November 15th, 2007 at 10:24 am
If you are driving along the highway and you see a Mack truck coming at you, in your lane, with no intention of moving over..
well, that, to me is a very simple understanding of “Might Makes Right”.
There are many possible outcomes, but the fact is, that in that moment that truck owns that lane whether you are able to get the heck out of the way …or not.
And, whether it was “right” of the driver to do it?
You can spend time after the fact talking about it…just as we are.
November 15th, 2007 at 10:32 am
And the American way of handling the problem is to spend a lot of money on a much bigger truck…
even several trucks….
and head them all down the highway looking for the other Mack until you find him.
November 15th, 2007 at 10:34 am
Oops, that was me above, with the mack scenario
November 15th, 2007 at 1:21 pm
Moral relativism aside (which seems to be what ‘10 is pushing), I can think of no other argument for “might makes right,” assuming we’re talking morality (ie: the first definition of the word right given above). FROSH mom, the Mack truck is in no way right. Maybe they’re mighty, and maybe we have to get out of their way or get creamed, but the fact that they will smash us to a pulp if we don’t accede to their demands doesn’t make what they’re doing “right” or “good,” unless you subscribe to a form of relativism.
Now that I think about it, mainstream relativism doesn’t even argue that “might makes right.” Rather, a relativistic position is that there are different–equally valid–”goods” or “rights.” This actually differs from “might makes right;” for example, a deranged lunatic with the physiological inability to experience morality might gain control of a nuclear arsenal and manage to dictate the laws of a certain region of the world.
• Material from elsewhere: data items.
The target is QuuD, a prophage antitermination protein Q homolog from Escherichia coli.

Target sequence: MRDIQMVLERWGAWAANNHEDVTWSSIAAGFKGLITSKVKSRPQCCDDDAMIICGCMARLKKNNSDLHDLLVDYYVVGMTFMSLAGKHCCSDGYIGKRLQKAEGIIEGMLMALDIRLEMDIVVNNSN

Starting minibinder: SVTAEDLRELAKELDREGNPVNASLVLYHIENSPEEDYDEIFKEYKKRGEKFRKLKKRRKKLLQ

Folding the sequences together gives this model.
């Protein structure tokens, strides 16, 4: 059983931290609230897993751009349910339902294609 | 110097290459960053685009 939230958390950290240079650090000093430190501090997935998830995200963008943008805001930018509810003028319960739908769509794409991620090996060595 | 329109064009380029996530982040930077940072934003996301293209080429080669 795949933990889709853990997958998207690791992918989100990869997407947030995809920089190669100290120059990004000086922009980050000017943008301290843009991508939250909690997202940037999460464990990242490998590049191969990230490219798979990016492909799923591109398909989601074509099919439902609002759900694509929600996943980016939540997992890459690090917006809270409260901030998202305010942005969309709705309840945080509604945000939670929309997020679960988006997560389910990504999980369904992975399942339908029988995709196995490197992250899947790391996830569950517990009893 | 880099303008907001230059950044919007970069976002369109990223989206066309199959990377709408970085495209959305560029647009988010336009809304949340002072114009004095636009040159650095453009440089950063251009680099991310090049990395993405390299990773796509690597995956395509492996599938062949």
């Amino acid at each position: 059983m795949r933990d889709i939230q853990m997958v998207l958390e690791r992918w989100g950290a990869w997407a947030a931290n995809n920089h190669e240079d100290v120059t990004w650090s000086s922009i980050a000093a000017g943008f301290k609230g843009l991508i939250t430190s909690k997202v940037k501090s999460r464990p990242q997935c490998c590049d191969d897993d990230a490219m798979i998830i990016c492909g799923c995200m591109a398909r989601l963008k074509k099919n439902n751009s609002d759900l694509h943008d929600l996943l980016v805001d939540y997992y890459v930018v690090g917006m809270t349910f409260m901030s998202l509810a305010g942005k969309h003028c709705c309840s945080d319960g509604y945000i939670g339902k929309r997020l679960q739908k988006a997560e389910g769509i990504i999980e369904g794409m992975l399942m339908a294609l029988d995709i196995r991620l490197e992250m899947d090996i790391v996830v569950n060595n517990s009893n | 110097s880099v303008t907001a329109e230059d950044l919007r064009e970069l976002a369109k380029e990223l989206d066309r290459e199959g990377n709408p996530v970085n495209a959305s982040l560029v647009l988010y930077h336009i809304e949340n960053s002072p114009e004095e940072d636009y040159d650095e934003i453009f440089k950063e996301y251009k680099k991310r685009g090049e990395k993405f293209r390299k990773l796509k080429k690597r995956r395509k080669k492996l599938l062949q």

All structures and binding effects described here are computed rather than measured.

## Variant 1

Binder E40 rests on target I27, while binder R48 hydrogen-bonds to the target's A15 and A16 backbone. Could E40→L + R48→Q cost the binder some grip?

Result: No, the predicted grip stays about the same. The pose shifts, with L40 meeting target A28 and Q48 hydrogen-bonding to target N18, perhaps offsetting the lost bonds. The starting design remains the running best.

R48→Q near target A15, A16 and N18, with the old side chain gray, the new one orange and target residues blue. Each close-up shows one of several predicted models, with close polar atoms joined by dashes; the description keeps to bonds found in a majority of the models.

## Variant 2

According to any theory of moral relativity that I’ve heard, as long as the residents of the culture in that region continue to reject the depraved lunatic’s positions, moral relativity would find him in the wrong, despite holding the might.
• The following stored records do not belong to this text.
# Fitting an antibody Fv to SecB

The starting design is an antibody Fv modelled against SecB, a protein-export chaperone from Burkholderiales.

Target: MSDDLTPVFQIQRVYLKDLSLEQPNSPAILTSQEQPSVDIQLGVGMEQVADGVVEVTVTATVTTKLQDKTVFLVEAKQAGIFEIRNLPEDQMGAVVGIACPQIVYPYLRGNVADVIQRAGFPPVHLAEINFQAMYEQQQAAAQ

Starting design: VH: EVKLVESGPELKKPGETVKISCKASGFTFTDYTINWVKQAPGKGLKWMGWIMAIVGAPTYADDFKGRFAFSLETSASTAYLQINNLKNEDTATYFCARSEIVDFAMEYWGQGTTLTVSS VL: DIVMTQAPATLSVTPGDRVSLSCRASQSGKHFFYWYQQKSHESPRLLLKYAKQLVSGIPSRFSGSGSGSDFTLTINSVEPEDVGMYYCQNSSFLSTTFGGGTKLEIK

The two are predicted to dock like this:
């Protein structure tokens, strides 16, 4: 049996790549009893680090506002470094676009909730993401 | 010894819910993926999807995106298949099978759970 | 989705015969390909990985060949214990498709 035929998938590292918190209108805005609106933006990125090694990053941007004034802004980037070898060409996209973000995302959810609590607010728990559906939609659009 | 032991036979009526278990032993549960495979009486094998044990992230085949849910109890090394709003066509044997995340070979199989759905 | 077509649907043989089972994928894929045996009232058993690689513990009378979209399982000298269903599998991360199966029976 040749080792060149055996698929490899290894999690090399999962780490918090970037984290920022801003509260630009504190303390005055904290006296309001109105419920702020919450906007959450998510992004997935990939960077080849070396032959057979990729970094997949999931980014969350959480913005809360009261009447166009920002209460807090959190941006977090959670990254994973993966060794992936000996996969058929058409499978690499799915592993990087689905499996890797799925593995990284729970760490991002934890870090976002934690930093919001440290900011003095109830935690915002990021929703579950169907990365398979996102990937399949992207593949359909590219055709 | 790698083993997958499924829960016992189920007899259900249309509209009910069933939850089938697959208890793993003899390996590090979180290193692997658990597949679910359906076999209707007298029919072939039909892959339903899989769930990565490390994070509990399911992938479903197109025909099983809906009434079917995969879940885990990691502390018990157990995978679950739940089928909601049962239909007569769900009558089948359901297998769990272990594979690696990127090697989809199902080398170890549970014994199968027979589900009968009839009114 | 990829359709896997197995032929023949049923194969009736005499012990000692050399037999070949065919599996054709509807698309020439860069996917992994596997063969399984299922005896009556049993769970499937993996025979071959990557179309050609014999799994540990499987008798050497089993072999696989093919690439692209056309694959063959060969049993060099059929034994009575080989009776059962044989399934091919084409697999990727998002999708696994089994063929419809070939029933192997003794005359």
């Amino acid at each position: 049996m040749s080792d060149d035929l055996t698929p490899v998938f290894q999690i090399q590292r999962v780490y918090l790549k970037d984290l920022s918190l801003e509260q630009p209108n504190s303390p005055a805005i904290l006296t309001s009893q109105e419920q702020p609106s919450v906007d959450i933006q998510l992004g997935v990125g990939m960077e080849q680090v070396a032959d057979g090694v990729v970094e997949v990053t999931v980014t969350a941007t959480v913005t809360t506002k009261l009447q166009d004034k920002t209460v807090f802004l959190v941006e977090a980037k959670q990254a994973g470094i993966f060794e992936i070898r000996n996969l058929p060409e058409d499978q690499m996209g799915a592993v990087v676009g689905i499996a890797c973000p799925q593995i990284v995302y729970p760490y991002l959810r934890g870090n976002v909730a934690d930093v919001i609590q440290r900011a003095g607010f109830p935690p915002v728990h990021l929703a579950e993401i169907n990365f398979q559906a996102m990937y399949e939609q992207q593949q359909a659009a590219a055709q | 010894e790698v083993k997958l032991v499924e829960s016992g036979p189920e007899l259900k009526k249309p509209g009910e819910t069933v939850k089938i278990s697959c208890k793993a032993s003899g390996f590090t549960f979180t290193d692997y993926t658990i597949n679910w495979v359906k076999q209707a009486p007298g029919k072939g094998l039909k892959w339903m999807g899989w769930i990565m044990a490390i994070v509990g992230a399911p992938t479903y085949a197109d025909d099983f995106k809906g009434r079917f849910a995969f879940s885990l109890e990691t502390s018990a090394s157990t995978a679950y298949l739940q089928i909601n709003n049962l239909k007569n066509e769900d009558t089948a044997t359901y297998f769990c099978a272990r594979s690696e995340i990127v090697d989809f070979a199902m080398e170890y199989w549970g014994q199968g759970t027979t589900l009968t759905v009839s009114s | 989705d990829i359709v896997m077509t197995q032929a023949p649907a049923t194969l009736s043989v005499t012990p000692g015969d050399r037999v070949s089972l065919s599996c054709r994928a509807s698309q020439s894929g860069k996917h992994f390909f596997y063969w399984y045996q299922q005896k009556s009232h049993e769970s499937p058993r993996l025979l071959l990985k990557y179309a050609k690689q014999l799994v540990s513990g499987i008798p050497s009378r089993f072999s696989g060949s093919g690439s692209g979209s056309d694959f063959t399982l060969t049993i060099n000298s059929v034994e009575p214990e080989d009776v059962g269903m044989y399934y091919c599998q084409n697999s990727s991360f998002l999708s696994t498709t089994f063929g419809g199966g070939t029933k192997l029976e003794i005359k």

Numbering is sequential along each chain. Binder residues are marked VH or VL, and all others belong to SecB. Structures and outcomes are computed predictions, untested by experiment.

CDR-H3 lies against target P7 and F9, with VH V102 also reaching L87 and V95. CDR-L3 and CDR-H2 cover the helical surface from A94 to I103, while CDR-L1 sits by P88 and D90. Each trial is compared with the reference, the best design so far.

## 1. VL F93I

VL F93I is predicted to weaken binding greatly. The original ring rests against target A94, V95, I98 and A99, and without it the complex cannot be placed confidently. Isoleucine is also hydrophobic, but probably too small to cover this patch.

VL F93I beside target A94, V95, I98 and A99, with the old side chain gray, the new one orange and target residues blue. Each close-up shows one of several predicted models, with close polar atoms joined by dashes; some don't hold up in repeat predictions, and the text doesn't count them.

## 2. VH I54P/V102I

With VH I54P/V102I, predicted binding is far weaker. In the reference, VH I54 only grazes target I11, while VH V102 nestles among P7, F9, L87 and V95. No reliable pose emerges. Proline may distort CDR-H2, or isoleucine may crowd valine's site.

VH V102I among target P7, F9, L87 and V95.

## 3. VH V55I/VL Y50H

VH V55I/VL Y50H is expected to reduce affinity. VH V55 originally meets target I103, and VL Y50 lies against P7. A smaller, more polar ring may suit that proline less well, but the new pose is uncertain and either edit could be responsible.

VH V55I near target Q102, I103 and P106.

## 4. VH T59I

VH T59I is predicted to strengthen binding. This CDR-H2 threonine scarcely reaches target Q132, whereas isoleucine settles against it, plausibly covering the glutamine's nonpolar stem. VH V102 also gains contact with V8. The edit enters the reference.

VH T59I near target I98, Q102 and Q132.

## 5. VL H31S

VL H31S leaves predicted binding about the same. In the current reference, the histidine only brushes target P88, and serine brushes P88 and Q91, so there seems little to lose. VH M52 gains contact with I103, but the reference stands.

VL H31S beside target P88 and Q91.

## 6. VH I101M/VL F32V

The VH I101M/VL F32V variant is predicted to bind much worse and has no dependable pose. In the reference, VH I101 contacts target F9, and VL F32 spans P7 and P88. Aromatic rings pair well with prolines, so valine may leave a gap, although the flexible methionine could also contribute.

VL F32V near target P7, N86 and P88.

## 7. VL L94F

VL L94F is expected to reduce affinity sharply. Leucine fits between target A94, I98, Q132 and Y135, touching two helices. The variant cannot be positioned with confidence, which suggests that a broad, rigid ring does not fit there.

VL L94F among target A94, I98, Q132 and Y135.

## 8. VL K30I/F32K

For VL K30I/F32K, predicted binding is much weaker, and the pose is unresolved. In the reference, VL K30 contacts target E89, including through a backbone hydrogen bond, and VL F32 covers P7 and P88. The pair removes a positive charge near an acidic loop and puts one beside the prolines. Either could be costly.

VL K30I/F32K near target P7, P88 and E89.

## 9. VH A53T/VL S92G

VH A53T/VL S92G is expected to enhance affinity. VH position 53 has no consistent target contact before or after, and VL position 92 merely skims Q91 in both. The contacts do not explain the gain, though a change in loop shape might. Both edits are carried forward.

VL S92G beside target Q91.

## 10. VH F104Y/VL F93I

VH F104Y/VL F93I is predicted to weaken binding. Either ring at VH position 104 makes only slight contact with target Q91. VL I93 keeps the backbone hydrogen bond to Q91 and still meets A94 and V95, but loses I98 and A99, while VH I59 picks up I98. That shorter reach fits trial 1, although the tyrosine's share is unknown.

The only form of morality that I can imagine that accepts the statement “might makes right” is some sort of pseudo-pragmatic morality, where the voice of authority is accepted absolutely. Whoever was making the rules would always be “right” simply by virtue of them being the ones making the rules. If you ask me, that’s one of the absolutely most idiotic forms of morality I’ve ever heard of.
November 15th, 2007 at 1:41 pm
On the mean streets (and a good many other placrs) morality is not a factor.
November 15th, 2007 at 3:56 pm
I don’t think that the relationship between the Feds and the Tribes is all that different from that in Gonzales v. Raich (which, IMO, was wrongly decided over a dissent from Thomas).
November 17th, 2007 at 5:39 am
How come we legalized butter?
November 17th, 2007 at 5:43 am
Substance abuse is a misnomer. Depends upon what substance you are speaking about. Many substances are able to compromise your health. Personal responsibility regarding use and abuse is better than regulation. Regulation means control and funding for politicians who view these matters as a means of funding campaigns.
Understand the issue clearly within the perpective of our social order.